Large UK Biobank analysis links multiple liver health measures to risk of several neurodegenerative diseases, with strong associations for vascular and all-cause dementias but only modest, limited associations (3 factors) for Parkinson's disease.

The study supplies population-level evidence that liver dysfunction modestly correlates with PD risk and highlights liver-related biomarkers that merit mechanistic and translational follow-up, but it is observational and does not provide causal pathways or immediate therapeutic targets for…

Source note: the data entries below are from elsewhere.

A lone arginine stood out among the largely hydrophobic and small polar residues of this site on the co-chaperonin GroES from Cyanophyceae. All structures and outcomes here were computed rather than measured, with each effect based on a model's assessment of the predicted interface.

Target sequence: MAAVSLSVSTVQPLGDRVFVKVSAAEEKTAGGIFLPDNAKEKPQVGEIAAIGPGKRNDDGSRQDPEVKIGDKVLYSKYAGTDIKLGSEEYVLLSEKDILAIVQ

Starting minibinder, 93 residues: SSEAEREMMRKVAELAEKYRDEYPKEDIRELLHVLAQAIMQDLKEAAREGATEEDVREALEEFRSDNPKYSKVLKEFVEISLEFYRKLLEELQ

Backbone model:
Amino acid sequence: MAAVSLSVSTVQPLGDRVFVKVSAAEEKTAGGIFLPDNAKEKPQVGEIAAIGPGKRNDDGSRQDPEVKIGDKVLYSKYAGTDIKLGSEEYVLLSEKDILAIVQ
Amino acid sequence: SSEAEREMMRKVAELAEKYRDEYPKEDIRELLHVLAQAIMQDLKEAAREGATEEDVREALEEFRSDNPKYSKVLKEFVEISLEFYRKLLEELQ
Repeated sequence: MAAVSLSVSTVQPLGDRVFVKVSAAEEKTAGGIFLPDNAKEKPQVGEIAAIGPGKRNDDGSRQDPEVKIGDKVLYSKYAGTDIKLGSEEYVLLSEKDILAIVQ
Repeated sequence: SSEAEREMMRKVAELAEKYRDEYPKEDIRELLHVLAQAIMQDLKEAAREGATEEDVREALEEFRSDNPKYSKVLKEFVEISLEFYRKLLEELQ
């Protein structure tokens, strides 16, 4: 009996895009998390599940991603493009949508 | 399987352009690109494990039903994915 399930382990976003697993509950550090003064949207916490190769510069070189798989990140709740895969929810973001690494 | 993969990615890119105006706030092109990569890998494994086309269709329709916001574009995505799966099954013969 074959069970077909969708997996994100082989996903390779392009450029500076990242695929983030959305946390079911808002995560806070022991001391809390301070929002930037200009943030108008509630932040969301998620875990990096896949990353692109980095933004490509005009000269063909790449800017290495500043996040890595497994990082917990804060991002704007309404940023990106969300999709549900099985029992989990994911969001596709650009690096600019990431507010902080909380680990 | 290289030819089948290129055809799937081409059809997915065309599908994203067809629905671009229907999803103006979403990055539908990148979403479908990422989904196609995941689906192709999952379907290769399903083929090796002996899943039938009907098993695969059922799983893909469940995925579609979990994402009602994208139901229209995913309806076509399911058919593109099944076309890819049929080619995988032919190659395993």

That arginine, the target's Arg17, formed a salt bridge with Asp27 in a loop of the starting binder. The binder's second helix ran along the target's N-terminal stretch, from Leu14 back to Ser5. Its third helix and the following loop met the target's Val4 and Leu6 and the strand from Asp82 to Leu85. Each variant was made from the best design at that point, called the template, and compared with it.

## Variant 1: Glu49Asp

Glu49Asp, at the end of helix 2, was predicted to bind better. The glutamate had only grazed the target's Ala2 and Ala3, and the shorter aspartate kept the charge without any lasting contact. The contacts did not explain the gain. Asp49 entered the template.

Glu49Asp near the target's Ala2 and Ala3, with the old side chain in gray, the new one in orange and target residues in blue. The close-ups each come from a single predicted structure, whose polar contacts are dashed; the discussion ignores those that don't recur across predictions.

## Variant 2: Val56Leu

OBJECTIVE: Neurodegenerative diseases (NDDs) are incurable disorders with diverse etiologies; emerging evidence links liver health to NDDs' risk, yet no clinical systematic investigation exists. METHODS: We examined liver health (assessed via 6 blood biochemistry, 21 hepatokines, 2 imaging markers, 8 liver diseases) and its link to NDDs. The NDDs encompassed Alzheimer's disease (AD), frontotemporal dementia (FTD), unspecified dementia, vascular dementia (VaD), all-cause dementia (ACD), Parkinson's disease (PD), multiple system atrophy (MSA), progressive supranuclear palsy (PSP), all-cause parkinsonism, dystonia (DYT), and motor neuron disease (MND). Cox regression analysis was employed across four models, and distinct discriminative models were further constructed for each NDDs. RESULTS: Analysis of 502,163 participants in the UK Biobank revealed disease-specific associations between the liver health and NDDs. The highest number of significant liver-related factors, across at least three analysis models, was observed for VaD with 13 factors, followed by ACD with 10 factors, unspecified dementia with 9 factors, and AD with 7 factors. For non-dementia related NDDs, fewer associations were detected: 3 factors for PD, 3 for all-cause parkinsonism, 2 for DYT, and single factors for MSA, PSP, and MND. Ten significant-liver-factor-based models (beyond FTD) demonstrated a strong discriminative ability for NDDs incidence, especially dementia-related outcomes. The 5-year and 10-year AUC values were as follows: 0.781/0.834 for AD; 0.907/0.888 for VaD; 0.799/0.857 for unspecified dementia; 0.808/0.834 for ACD. CONCLUSION: These findings firmly establish liver health as a potential target for the evaluation of NDDs' risk and our results suggest that interventions designed to safeguard liver might represent a preventive strategy against neurodegeneration.